23. ²³The negative estimate for older workers appears not to reflect plant life-cycle effects. As Table 2 shows, we have included detailed plant age dummy variables.

24. ²⁴In particular, in the firm-level estimates this estimate becomes small and insignificant, suggesting that the estimates in columns (1)-(3) may be attributable to higher measured profitability in the plants (within firms) in which sales workers are based.

25. ²⁵Another reason for the estimated negative coefficient on the ratio of book value of capital to shipments may be because the book value of capital is positively correlated with wages (Troske, 1997). We also experimented with including the book value of capital to shipments ratio nonlinearly in the regression; the results were not qualitatively affected.

26. ²⁶When output share was included in the specifications reported below, the estimated effects of size (defined in terms of employment) became small and insignificant, so size variables are excluded.
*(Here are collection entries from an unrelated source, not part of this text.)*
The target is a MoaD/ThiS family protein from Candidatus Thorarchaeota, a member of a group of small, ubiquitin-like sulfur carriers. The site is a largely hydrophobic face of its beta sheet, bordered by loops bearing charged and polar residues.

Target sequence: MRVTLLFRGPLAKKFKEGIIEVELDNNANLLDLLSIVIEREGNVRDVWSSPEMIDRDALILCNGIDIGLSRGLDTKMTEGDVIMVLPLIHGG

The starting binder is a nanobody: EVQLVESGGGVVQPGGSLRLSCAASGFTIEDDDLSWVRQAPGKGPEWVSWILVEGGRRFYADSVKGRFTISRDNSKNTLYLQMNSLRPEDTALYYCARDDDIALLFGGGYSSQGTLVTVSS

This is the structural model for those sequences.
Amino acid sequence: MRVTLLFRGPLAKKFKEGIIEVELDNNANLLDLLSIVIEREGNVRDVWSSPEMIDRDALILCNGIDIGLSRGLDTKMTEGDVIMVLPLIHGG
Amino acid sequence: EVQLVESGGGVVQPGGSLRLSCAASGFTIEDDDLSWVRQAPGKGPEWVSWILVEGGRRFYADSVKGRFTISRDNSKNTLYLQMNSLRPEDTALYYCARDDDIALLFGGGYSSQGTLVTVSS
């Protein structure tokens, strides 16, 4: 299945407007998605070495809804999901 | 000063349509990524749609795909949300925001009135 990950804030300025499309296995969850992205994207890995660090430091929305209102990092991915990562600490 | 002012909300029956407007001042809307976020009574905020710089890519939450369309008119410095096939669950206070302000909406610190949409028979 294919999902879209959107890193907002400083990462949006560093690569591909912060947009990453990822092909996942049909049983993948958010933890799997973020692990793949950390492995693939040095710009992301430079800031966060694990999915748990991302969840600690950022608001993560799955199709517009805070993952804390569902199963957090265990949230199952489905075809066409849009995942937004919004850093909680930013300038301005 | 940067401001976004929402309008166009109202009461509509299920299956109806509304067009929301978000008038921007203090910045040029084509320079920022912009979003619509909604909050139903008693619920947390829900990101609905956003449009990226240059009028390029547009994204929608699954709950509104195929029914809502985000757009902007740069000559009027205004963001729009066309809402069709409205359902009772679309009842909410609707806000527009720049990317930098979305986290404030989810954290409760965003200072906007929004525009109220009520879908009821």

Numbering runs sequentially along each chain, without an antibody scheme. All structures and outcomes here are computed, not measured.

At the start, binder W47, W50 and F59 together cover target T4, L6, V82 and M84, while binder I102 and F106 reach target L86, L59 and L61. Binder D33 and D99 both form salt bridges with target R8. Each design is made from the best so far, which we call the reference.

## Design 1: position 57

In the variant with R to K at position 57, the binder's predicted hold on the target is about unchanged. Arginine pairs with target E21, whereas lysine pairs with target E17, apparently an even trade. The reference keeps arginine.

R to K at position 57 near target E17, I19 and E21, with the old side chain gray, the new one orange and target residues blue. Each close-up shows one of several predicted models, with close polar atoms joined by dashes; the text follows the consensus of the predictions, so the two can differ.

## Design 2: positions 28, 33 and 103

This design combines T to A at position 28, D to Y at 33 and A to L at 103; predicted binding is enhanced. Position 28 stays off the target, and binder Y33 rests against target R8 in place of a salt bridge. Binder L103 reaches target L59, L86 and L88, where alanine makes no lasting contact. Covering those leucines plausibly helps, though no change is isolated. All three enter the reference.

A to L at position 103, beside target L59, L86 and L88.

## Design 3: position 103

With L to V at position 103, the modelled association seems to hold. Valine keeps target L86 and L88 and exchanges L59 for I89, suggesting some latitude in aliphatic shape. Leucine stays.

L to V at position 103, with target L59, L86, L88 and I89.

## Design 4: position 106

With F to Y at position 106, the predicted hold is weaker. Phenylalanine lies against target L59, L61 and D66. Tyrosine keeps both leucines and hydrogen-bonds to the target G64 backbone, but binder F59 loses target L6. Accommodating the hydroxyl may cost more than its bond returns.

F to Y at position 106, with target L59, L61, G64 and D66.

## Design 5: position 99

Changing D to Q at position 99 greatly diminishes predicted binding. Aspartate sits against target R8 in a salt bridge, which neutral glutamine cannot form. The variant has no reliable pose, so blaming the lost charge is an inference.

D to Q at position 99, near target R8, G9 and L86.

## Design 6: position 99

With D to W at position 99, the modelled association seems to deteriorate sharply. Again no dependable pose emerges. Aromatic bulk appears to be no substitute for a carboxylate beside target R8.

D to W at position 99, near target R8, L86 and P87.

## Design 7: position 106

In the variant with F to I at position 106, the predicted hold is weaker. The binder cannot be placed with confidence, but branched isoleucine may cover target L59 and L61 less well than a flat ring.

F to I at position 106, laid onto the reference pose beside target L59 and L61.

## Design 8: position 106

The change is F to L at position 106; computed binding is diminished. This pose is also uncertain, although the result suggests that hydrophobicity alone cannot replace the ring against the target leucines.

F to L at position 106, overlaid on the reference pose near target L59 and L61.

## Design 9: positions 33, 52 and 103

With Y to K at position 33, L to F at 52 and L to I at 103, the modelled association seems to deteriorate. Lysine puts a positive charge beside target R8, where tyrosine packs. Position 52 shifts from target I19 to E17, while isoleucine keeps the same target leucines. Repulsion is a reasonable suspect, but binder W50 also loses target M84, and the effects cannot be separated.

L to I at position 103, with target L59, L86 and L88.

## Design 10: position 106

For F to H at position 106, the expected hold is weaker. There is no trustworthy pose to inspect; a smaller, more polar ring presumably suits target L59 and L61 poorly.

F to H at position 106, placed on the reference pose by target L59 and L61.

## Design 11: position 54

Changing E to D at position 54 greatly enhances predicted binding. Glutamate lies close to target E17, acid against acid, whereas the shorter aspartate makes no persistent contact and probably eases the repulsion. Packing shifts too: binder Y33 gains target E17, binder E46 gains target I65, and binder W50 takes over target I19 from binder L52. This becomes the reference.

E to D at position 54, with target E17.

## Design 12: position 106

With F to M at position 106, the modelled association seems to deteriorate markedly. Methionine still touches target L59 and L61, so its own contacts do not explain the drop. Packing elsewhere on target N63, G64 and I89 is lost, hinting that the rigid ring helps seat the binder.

Of course, size and output share are positively correlated.

27. ²⁷In particular, given that we continue to get this result below when we include four-digit industry dummy variables that should capture industry-level concentration, the relationship between output share and profitability points to variation in market power across plants within an industry. This is evidence that we require a within-industry measure of market power.

28. ²⁸The relationship between market power and discrimination is also explored in Ashenfelter and Hannan (1986).

29. ²⁹We use the profitability measure subtracting out overhead costs, although using the overhead cost data had no substantive impact on the results.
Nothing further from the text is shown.